In FIN-2014-R001, FinCEN concluded that a company would not be a money transmitter to the extent it disposed of Bitcoins it had mined by either of the following methods:

  • Using such Bitcoins to pay for the purchase of goods or services, pay debts it had previously incurred, or make distributions to its owners
  • Converting such Bitcoins to real currency or another convertible virtual currency, so long as the resulting funds were used solely to make any of the foregoing payments or for the company’s own investment purposes

In FinCEN’s view, such activities made the company a “user” of convertible virtual currency and not an MSB.

As in its ruling on investment activity, FinCEN cautioned that transfers to third parties at the behest of sellers, creditors, owners, or counterparties involved in such transactions could constitute money transmission. FinCEN further cautioned that the company could also be engaged in money transmission if it were to engage in any other activity constituting acceptance and transmission of currency of legal tender or virtual currency.

Ballard Spahr's Bank Regulation and Supervision and Consumer Financial Services Groups regularly counsel bank and nonbank clients on anti-money laundering compliance and represent them in enforcement actions. Members of the Consumer Financial Services Group who are also part of the Privacy and Data Security Group guide clients through the legal issues that arise when conducting business and sales online and interface with regulators in the e-commerce space.
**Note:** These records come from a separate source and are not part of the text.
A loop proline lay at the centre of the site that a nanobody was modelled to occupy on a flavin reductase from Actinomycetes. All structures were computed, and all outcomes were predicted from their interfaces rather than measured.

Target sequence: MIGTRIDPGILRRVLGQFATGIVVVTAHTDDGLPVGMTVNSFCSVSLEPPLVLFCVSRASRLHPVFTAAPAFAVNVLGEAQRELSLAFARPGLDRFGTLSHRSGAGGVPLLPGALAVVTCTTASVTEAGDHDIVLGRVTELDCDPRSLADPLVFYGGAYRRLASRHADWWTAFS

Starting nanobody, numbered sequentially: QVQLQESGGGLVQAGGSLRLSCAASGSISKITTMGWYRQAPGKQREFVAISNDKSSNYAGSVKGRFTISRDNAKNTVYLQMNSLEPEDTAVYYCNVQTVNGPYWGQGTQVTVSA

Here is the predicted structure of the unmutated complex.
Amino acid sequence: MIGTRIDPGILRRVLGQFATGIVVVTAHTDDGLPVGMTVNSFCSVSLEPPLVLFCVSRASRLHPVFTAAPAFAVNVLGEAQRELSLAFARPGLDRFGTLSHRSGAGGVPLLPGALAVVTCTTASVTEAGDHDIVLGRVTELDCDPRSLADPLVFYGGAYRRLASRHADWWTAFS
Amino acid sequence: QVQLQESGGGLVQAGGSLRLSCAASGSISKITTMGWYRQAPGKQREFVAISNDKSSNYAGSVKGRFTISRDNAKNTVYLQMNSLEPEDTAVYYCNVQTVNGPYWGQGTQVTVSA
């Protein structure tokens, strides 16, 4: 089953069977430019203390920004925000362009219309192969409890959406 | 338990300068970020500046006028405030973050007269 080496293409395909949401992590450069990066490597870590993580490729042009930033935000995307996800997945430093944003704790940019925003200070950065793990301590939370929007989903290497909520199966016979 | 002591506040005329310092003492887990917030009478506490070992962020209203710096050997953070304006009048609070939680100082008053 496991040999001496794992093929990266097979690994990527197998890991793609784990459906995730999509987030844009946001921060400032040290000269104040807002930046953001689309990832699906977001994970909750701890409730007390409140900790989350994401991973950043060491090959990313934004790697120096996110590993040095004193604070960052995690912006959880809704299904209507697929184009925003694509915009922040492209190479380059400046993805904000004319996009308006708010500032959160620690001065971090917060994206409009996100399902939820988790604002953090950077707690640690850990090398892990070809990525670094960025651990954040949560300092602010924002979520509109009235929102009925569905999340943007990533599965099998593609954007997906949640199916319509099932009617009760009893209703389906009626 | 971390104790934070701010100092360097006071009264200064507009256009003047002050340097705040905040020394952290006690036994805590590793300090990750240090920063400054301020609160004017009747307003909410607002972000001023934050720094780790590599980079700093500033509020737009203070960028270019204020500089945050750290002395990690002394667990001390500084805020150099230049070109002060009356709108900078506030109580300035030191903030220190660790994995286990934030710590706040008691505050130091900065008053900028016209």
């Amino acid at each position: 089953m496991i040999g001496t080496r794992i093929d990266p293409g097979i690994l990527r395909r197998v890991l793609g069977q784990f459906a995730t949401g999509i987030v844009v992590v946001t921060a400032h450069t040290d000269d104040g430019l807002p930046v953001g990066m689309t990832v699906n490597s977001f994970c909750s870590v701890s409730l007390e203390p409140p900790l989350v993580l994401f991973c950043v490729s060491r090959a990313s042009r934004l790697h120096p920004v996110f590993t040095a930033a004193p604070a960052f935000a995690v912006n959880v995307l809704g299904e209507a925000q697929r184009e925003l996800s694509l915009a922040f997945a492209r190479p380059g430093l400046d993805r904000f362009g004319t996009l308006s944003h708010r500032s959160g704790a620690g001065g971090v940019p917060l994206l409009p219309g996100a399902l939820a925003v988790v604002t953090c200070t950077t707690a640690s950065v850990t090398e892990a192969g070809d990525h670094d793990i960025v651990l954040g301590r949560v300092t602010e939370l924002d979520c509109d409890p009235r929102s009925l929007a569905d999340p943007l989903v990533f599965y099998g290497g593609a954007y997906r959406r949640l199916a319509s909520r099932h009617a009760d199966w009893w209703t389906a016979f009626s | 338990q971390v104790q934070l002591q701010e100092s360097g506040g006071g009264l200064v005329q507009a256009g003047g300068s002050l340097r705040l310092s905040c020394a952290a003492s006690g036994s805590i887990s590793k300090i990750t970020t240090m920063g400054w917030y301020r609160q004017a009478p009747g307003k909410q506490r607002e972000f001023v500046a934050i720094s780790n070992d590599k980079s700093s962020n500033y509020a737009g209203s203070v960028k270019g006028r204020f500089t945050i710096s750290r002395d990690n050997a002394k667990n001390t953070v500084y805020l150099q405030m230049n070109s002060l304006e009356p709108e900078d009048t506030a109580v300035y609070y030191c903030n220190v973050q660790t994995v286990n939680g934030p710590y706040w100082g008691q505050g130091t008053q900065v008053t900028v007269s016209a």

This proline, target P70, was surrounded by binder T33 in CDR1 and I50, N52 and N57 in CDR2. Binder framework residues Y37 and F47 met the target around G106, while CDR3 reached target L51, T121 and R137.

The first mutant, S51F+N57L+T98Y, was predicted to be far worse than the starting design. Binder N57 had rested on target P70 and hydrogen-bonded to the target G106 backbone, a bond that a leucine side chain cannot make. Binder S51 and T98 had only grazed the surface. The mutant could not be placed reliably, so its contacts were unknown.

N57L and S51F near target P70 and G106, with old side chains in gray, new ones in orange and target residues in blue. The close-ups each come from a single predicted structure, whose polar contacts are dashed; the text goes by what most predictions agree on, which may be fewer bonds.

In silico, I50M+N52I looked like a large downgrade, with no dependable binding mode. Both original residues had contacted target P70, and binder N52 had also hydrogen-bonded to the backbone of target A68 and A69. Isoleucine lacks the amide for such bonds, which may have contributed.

In November 2013, Ballard Spahr partner Mercedes Kelley Tunstall, who leads the Privacy and Data Security Group, testified on virtual currencies before two subcommittees of the U.S. Senate Committee on Banking, Housing and Urban Affairs.

DISCLAIMER: Because of the generality of this update, the information provided herein may not be applicable in all situations and should not be acted upon without specific legal advice based on particular situations.